Will there be any decent movie tie-ins this year?
On the hunt for one of gaming's rarest beasts
Any chance of it being good?
Probably not. The last one was a duffer remembered solely for its accidental comedy and characters who refused to stay dead, no matter how many times you hit them with a pipe. The trailer for this one features Mad Max-style cars leaping from ramps – must’ve been a deleted scene, that one – though at least it’s more honest about its post-GTA aspirations.
The fear and reputation themes of the first game fell flat on their bazooms; they look better here, reinforced by a substantial campaign. Still, our impulse would be to wait for Mafia II before handing over your protection money.
What's it about?
The sixth-form wand-wiggler forgoes the usual bum-fluff beard, bike-shed tomfoolery and Cypress Hill collection for a frankly boring adolescence. Murder, sacrifice, dark destinies and stunning revelations. Yawn.

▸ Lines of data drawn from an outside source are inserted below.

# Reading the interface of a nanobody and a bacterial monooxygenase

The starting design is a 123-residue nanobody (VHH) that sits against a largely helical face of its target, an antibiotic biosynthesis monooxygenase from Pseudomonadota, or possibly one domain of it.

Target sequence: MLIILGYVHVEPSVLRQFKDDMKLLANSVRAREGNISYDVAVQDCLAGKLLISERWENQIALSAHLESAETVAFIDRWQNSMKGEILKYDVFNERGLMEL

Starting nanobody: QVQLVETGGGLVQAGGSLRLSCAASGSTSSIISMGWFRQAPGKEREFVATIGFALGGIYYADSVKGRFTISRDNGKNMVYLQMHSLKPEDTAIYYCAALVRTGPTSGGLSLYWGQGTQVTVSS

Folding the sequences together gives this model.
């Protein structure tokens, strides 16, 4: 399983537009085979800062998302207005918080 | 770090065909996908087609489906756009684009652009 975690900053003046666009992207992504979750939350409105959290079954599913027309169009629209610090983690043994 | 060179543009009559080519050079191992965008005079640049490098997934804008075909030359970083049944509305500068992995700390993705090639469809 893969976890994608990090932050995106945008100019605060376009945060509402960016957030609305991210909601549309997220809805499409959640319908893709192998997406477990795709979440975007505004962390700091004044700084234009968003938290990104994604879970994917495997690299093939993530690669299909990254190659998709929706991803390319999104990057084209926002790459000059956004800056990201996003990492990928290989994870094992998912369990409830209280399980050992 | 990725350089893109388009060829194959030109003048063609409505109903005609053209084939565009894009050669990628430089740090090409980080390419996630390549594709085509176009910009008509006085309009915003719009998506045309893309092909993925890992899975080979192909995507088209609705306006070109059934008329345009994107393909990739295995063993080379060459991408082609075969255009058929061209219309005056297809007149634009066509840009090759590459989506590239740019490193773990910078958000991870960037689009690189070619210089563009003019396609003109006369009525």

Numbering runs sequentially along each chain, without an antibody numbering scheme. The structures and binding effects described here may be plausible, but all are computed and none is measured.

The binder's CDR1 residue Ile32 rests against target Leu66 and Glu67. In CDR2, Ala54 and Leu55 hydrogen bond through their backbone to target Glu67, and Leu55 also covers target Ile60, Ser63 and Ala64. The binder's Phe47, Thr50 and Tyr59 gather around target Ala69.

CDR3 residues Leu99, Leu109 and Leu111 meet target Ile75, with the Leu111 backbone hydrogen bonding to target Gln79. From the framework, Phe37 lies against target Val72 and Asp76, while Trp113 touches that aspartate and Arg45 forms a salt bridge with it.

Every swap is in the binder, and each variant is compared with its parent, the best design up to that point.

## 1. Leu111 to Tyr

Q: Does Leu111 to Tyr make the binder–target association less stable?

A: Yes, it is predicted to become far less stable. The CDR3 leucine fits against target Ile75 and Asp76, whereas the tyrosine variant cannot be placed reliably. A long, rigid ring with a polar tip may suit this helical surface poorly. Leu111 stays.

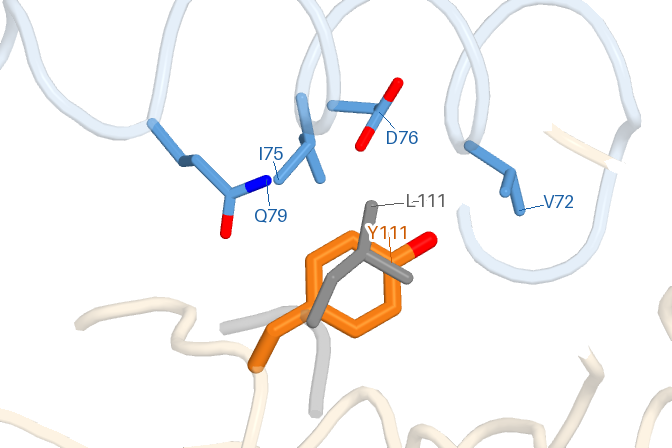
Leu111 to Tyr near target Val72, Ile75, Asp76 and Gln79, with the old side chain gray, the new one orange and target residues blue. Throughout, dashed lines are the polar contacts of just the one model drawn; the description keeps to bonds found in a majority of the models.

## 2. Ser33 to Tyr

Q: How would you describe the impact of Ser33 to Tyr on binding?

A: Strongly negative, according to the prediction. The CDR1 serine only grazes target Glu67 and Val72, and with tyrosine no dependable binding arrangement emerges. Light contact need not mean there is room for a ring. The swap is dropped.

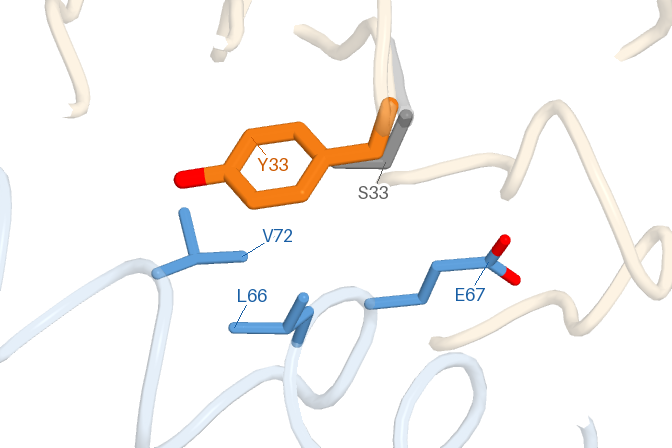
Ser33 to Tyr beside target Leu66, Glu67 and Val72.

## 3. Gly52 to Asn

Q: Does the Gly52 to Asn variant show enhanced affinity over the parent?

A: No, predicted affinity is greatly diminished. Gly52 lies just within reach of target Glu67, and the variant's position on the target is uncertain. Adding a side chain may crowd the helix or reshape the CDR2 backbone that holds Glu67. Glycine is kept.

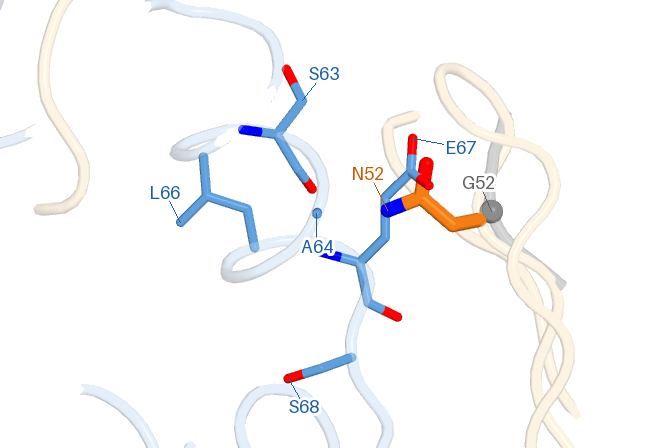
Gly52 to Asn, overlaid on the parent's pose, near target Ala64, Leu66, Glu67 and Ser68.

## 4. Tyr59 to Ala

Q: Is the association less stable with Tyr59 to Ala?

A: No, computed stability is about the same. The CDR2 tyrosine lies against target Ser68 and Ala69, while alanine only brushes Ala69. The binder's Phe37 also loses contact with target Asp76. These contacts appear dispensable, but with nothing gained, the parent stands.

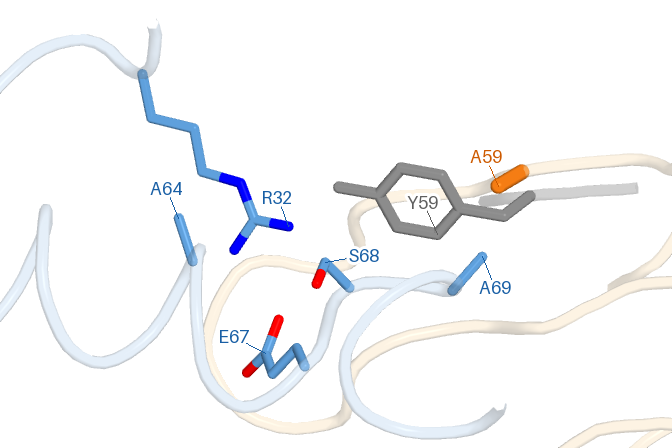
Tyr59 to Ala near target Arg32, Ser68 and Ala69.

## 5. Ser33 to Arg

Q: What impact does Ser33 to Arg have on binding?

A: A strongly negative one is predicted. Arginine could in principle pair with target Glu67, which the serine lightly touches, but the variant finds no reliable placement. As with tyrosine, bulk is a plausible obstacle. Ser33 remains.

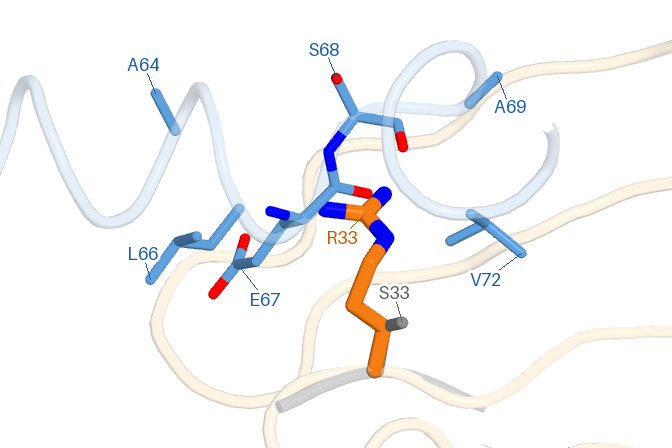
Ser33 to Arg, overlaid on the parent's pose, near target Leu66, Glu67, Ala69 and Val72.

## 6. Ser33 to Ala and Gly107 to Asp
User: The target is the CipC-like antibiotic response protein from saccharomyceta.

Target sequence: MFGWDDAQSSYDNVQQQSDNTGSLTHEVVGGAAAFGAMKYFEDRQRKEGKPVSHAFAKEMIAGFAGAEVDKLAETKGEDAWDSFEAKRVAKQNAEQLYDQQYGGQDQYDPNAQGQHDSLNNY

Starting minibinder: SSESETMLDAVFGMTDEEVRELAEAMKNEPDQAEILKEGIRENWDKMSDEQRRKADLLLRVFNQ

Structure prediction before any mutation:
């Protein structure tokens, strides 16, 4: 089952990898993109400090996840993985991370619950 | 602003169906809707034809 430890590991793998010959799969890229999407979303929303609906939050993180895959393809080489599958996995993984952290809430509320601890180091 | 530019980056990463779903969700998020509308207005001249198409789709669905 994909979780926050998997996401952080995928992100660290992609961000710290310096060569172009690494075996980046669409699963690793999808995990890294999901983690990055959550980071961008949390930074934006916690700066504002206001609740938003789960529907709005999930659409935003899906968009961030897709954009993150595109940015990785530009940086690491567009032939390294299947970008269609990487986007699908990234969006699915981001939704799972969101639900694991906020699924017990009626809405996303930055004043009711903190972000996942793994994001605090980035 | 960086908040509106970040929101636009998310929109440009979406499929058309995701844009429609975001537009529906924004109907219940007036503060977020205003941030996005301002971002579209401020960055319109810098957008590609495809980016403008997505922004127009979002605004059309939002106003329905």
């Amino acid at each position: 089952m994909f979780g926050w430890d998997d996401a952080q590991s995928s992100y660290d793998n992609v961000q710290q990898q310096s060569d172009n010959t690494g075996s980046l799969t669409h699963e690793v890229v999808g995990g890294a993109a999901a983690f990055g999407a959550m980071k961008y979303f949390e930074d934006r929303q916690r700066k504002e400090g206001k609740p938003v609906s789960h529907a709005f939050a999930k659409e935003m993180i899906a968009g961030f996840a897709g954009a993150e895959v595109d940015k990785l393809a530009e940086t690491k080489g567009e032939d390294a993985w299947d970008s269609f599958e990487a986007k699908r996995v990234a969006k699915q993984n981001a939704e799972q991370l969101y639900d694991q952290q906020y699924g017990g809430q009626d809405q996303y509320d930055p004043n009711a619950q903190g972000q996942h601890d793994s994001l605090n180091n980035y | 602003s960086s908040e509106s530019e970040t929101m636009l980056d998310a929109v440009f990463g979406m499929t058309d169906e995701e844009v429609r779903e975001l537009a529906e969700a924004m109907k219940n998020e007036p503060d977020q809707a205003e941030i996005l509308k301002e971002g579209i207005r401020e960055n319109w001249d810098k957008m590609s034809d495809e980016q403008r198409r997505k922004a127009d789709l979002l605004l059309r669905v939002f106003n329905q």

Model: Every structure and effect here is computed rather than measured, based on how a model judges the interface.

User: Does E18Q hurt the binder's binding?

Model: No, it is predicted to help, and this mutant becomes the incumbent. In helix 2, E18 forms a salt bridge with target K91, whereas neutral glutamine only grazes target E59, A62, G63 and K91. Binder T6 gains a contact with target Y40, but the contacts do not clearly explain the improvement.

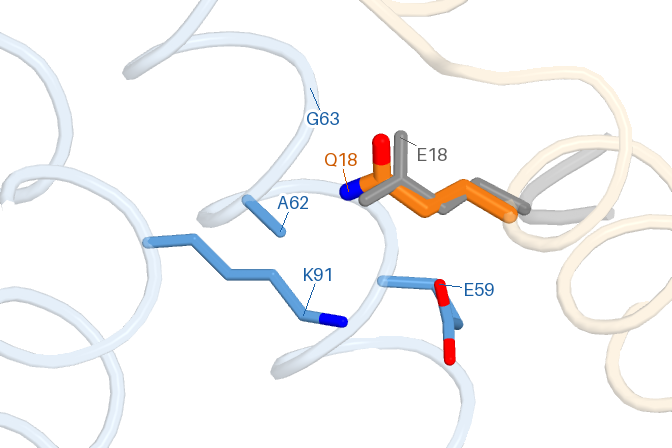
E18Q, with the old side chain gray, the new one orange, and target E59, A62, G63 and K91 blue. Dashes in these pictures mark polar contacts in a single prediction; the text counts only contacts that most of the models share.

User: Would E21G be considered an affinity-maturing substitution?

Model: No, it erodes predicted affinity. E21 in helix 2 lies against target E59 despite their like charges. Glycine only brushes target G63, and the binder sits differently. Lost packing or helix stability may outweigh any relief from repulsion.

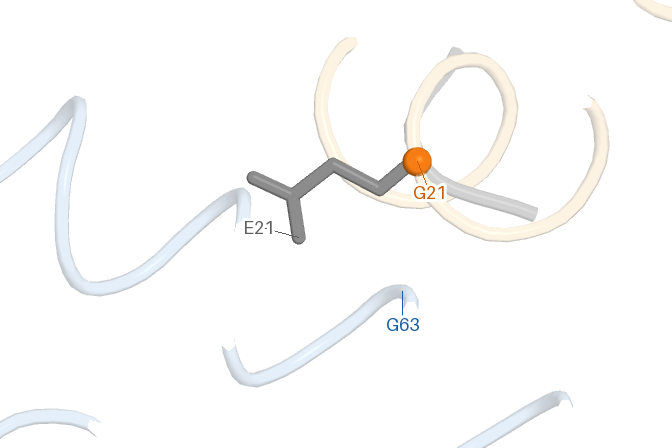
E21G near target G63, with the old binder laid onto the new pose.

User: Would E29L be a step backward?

Any chance of it being good?
You know what? For all that’s said about big publishers and their Hollywood cash-cows, EA’s done a fine job with Potter. With bi-yearly movies and loads of platforms to put them on, it’s made more decent games than bad ones - just. The kids love ‘em, not that they know anything, and there’s even the odd gem in games like GBA’s Harry Potter And The Chamber Of Secrets. Alright, just the one. Expect a familiar timetable of Quidditch, potion-mixing, spellcasting and duelling this time, with no shortage of gesturing on Wii. The delay of both game and movie to Summer 2009 shouldn’t do either any harm.
What's it about?
A 2008 movie based on Top Cow’s comic book miniseries, brought to life by Night/Day Watch director Timur Bekmambetov. Wesley Gibson, a desk-jockey with a stress disorder and cheating girlfriend, is sucked into a secret world of near-superhuman assassins.
Any chance of it being good?
Did we call Starbreeze the hardest-working studio in games? Better add fellow Swedes Grin to the list. Confident work on Capcom’s new Bionic Commando and the Rainbow Six franchise has earned it a reputation for top-tier combat – and Wanted’s no exception.
It’s a bit like Stranglehold, a bit like Dark Sector, and a lot like one of those games that electrifies a weekend before fizzling away to the shelf for eternity. You can “bend” bullets, of course, and perform eye-watering kills in some frankly preposterous set-pieces. We’re talking vertical shoot-outs in plummeting planes, as if COD4’s Mile-High Club wasn’t troublesome enough.